PROVIDED DATA
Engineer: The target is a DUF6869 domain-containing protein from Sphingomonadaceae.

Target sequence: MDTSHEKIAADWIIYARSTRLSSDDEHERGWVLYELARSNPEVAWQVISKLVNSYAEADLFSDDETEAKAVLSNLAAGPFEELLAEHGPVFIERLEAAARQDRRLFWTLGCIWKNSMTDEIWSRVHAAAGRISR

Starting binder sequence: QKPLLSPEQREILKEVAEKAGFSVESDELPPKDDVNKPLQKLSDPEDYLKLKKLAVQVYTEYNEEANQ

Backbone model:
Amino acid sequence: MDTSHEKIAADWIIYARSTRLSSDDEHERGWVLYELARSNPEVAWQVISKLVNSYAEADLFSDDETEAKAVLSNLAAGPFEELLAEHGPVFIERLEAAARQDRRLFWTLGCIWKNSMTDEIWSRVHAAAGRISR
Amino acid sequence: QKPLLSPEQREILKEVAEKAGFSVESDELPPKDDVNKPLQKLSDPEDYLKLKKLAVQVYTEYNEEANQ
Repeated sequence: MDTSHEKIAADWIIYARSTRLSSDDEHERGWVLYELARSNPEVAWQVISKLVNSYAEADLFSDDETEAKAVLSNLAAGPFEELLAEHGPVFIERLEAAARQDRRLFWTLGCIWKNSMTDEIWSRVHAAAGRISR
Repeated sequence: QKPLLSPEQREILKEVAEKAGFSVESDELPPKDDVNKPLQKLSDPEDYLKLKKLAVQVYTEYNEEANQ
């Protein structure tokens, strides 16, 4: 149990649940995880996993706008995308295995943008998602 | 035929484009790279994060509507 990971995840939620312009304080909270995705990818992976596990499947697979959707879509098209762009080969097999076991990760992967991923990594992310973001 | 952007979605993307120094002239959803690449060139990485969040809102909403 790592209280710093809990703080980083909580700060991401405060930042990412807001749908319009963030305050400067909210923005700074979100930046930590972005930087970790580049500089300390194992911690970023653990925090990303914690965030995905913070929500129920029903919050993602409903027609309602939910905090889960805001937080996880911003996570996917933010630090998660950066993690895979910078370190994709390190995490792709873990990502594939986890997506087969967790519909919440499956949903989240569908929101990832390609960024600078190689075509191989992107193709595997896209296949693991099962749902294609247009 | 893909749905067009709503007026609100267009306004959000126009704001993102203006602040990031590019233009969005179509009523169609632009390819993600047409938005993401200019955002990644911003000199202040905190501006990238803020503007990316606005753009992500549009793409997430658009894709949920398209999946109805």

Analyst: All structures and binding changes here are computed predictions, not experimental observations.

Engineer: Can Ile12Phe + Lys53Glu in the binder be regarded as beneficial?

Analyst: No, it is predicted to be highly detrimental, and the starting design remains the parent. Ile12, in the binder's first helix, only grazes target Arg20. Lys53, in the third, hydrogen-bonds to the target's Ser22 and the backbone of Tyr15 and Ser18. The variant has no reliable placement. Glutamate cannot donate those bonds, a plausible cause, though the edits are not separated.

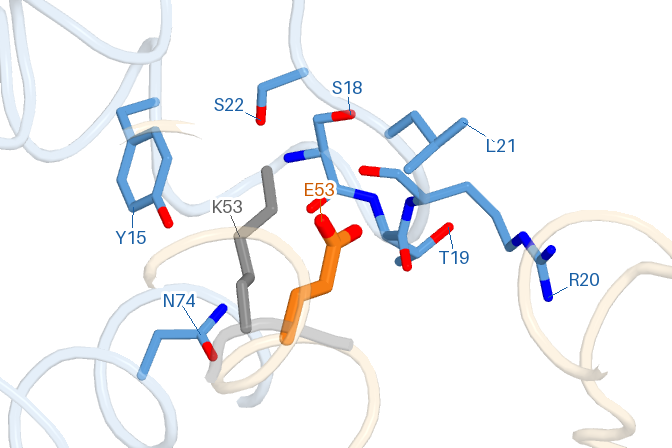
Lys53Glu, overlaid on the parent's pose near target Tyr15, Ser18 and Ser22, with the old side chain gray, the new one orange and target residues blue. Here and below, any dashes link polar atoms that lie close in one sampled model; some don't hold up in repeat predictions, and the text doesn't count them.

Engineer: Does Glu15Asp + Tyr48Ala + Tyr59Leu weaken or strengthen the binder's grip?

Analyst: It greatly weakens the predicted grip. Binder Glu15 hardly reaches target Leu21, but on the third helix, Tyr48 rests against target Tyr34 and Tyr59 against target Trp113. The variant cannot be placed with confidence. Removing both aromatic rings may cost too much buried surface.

TASK PROMPT
Could you repeat the data exactly, omitting its pictures?

TASK RESULT
Engineer: The target is a DUF6869 domain-containing protein from Sphingomonadaceae.

Target sequence: MDTSHEKIAADWIIYARSTRLSSDDEHERGWVLYELARSNPEVAWQVISKLVNSYAEADLFSDDETEAKAVLSNLAAGPFEELLAEHGPVFIERLEAAARQDRRLFWTLGCIWKNSMTDEIWSRVHAAAGRISR

Starting binder sequence: QKPLLSPEQREILKEVAEKAGFSVESDELPPKDDVNKPLQKLSDPEDYLKLKKLAVQVYTEYNEEANQ

Backbone model:
Amino acid sequence: MDTSHEKIAADWIIYARSTRLSSDDEHERGWVLYELARSNPEVAWQVISKLVNSYAEADLFSDDETEAKAVLSNLAAGPFEELLAEHGPVFIERLEAAARQDRRLFWTLGCIWKNSMTDEIWSRVHAAAGRISR
Amino acid sequence: QKPLLSPEQREILKEVAEKAGFSVESDELPPKDDVNKPLQKLSDPEDYLKLKKLAVQVYTEYNEEANQ
Repeated sequence: MDTSHEKIAADWIIYARSTRLSSDDEHERGWVLYELARSNPEVAWQVISKLVNSYAEADLFSDDETEAKAVLSNLAAGPFEELLAEHGPVFIERLEAAARQDRRLFWTLGCIWKNSMTDEIWSRVHAAAGRISR
Repeated sequence: QKPLLSPEQREILKEVAEKAGFSVESDELPPKDDVNKPLQKLSDPEDYLKLKKLAVQVYTEYNEEANQ
């Protein structure tokens, strides 16, 4: 149990649940995880996993706008995308295995943008998602 | 035929484009790279994060509507 990971995840939620312009304080909270995705990818992976596990499947697979959707879509098209762009080969097999076991990760992967991923990594992310973001 | 952007979605993307120094002239959803690449060139990485969040809102909403 790592209280710093809990703080980083909580700060991401405060930042990412807001749908319009963030305050400067909210923005700074979100930046930590972005930087970790580049500089300390194992911690970023653990925090990303914690965030995905913070929500129920029903919050993602409903027609309602939910905090889960805001937080996880911003996570996917933010630090998660950066993690895979910078370190994709390190995490792709873990990502594939986890997506087969967790519909919440499956949903989240569908929101990832390609960024600078190689075509191989992107193709595997896209296949693991099962749902294609247009 | 893909749905067009709503007026609100267009306004959000126009704001993102203006602040990031590019233009969005179509009523169609632009390819993600047409938005993401200019955002990644911003000199202040905190501006990238803020503007990316606005753009992500549009793409997430658009894709949920398209999946109805």

Analyst: All structures and binding changes here are computed predictions, not experimental observations.

Engineer: Can Ile12Phe + Lys53Glu in the binder be regarded as beneficial?

Analyst: No, it is predicted to be highly detrimental, and the starting design remains the parent. Ile12, in the binder's first helix, only grazes target Arg20. Lys53, in the third, hydrogen-bonds to the target's Ser22 and the backbone of Tyr15 and Ser18. The variant has no reliable placement. Glutamate cannot donate those bonds, a plausible cause, though the edits are not separated.

Lys53Glu, overlaid on the parent's pose near target Tyr15, Ser18 and Ser22, with the old side chain gray, the new one orange and target residues blue. Here and below, any dashes link polar atoms that lie close in one sampled model; some don't hold up in repeat predictions, and the text doesn't count them.

Engineer: Does Glu15Asp + Tyr48Ala + Tyr59Leu weaken or strengthen the binder's grip?

Analyst: It greatly weakens the predicted grip. Binder Glu15 hardly reaches target Leu21, but on the third helix, Tyr48 rests against target Tyr34 and Tyr59 against target Trp113. The variant cannot be placed with confidence. Removing both aromatic rings may cost too much buried surface.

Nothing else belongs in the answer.